- EXERCISE DIRECTIONS -
Please return the data that follows precisely as written, but without the images.

- DATA PROVIDED -
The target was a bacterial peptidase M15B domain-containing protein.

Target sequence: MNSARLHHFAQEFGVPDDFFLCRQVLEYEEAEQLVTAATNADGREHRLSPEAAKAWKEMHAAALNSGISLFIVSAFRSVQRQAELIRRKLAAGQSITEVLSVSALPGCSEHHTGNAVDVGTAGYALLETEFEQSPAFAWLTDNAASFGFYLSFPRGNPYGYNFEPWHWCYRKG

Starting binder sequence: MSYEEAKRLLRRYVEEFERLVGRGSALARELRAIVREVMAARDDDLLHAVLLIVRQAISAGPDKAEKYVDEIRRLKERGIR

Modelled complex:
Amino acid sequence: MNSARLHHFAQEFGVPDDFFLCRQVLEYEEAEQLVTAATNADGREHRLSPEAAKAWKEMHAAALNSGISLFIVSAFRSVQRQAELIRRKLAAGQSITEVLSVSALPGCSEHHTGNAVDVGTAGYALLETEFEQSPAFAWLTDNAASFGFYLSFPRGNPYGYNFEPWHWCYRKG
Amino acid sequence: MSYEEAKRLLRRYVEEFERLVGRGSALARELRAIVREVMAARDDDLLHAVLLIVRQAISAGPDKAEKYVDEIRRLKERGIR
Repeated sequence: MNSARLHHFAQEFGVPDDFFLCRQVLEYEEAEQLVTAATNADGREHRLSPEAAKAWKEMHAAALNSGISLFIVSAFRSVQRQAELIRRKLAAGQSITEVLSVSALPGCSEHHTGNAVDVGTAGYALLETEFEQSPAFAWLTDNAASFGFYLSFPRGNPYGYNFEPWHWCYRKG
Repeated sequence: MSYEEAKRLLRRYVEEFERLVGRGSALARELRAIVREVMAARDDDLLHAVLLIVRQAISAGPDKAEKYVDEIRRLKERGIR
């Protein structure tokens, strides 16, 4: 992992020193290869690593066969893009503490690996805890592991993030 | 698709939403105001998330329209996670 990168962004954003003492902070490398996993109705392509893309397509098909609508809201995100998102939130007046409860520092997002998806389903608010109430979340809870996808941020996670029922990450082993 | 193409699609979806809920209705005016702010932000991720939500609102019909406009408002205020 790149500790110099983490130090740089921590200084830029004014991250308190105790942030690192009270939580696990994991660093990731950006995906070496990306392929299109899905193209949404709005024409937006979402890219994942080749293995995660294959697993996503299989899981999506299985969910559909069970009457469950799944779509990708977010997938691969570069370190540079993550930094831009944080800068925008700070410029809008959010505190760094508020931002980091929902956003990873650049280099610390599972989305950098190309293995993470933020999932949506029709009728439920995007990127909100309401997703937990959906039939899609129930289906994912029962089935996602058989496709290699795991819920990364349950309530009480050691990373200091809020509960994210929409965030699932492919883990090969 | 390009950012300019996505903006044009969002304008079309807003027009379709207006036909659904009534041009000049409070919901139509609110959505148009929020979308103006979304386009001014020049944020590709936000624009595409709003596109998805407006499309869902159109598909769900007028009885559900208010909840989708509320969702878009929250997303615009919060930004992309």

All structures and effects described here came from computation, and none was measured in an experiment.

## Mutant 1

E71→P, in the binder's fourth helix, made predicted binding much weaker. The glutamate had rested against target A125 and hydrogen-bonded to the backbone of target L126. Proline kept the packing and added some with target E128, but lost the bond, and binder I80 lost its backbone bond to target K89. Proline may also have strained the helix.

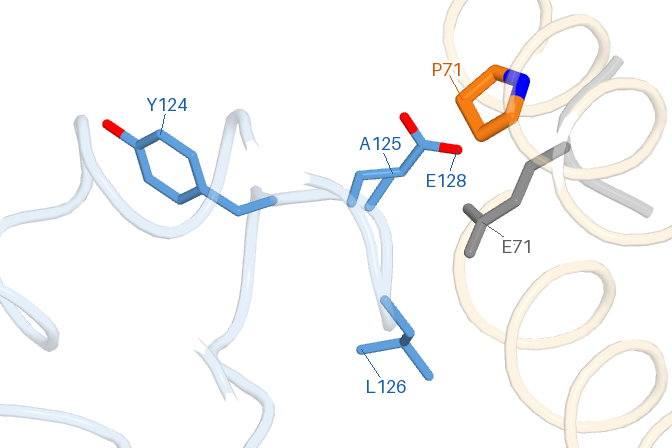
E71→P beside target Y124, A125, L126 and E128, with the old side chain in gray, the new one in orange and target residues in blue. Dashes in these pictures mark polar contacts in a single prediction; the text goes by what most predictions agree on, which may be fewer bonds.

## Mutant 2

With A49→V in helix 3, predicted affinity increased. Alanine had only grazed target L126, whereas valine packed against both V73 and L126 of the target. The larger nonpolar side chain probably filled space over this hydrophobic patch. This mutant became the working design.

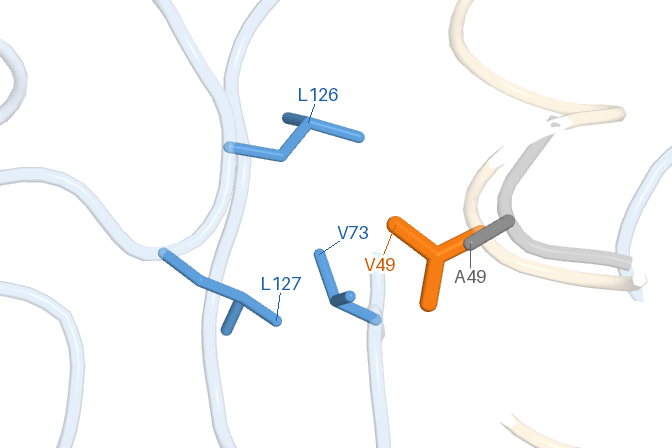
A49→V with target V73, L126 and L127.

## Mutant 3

- SOLUTION TO THIS TASK -
The target was a bacterial peptidase M15B domain-containing protein.

Target sequence: MNSARLHHFAQEFGVPDDFFLCRQVLEYEEAEQLVTAATNADGREHRLSPEAAKAWKEMHAAALNSGISLFIVSAFRSVQRQAELIRRKLAAGQSITEVLSVSALPGCSEHHTGNAVDVGTAGYALLETEFEQSPAFAWLTDNAASFGFYLSFPRGNPYGYNFEPWHWCYRKG

Starting binder sequence: MSYEEAKRLLRRYVEEFERLVGRGSALARELRAIVREVMAARDDDLLHAVLLIVRQAISAGPDKAEKYVDEIRRLKERGIR

Modelled complex:
Amino acid sequence: MNSARLHHFAQEFGVPDDFFLCRQVLEYEEAEQLVTAATNADGREHRLSPEAAKAWKEMHAAALNSGISLFIVSAFRSVQRQAELIRRKLAAGQSITEVLSVSALPGCSEHHTGNAVDVGTAGYALLETEFEQSPAFAWLTDNAASFGFYLSFPRGNPYGYNFEPWHWCYRKG
Amino acid sequence: MSYEEAKRLLRRYVEEFERLVGRGSALARELRAIVREVMAARDDDLLHAVLLIVRQAISAGPDKAEKYVDEIRRLKERGIR
Repeated sequence: MNSARLHHFAQEFGVPDDFFLCRQVLEYEEAEQLVTAATNADGREHRLSPEAAKAWKEMHAAALNSGISLFIVSAFRSVQRQAELIRRKLAAGQSITEVLSVSALPGCSEHHTGNAVDVGTAGYALLETEFEQSPAFAWLTDNAASFGFYLSFPRGNPYGYNFEPWHWCYRKG
Repeated sequence: MSYEEAKRLLRRYVEEFERLVGRGSALARELRAIVREVMAARDDDLLHAVLLIVRQAISAGPDKAEKYVDEIRRLKERGIR
């Protein structure tokens, strides 16, 4: 992992020193290869690593066969893009503490690996805890592991993030 | 698709939403105001998330329209996670 990168962004954003003492902070490398996993109705392509893309397509098909609508809201995100998102939130007046409860520092997002998806389903608010109430979340809870996808941020996670029922990450082993 | 193409699609979806809920209705005016702010932000991720939500609102019909406009408002205020 790149500790110099983490130090740089921590200084830029004014991250308190105790942030690192009270939580696990994991660093990731950006995906070496990306392929299109899905193209949404709005024409937006979402890219994942080749293995995660294959697993996503299989899981999506299985969910559909069970009457469950799944779509990708977010997938691969570069370190540079993550930094831009944080800068925008700070410029809008959010505190760094508020931002980091929902956003990873650049280099610390599972989305950098190309293995993470933020999932949506029709009728439920995007990127909100309401997703937990959906039939899609129930289906994912029962089935996602058989496709290699795991819920990364349950309530009480050691990373200091809020509960994210929409965030699932492919883990090969 | 390009950012300019996505903006044009969002304008079309807003027009379709207006036909659904009534041009000049409070919901139509609110959505148009929020979308103006979304386009001014020049944020590709936000624009595409709003596109998805407006499309869902159109598909769900007028009885559900208010909840989708509320969702878009929250997303615009919060930004992309």

All structures and effects described here came from computation, and none was measured in an experiment.

## Mutant 1

E71→P, in the binder's fourth helix, made predicted binding much weaker. The glutamate had rested against target A125 and hydrogen-bonded to the backbone of target L126. Proline kept the packing and added some with target E128, but lost the bond, and binder I80 lost its backbone bond to target K89. Proline may also have strained the helix.

E71→P beside target Y124, A125, L126 and E128, with the old side chain in gray, the new one in orange and target residues in blue. Dashes in these pictures mark polar contacts in a single prediction; the text goes by what most predictions agree on, which may be fewer bonds.

## Mutant 2

With A49→V in helix 3, predicted affinity increased. Alanine had only grazed target L126, whereas valine packed against both V73 and L126 of the target. The larger nonpolar side chain probably filled space over this hydrophobic patch. This mutant became the working design.

A49→V with target V73, L126 and L127.

## Mutant 3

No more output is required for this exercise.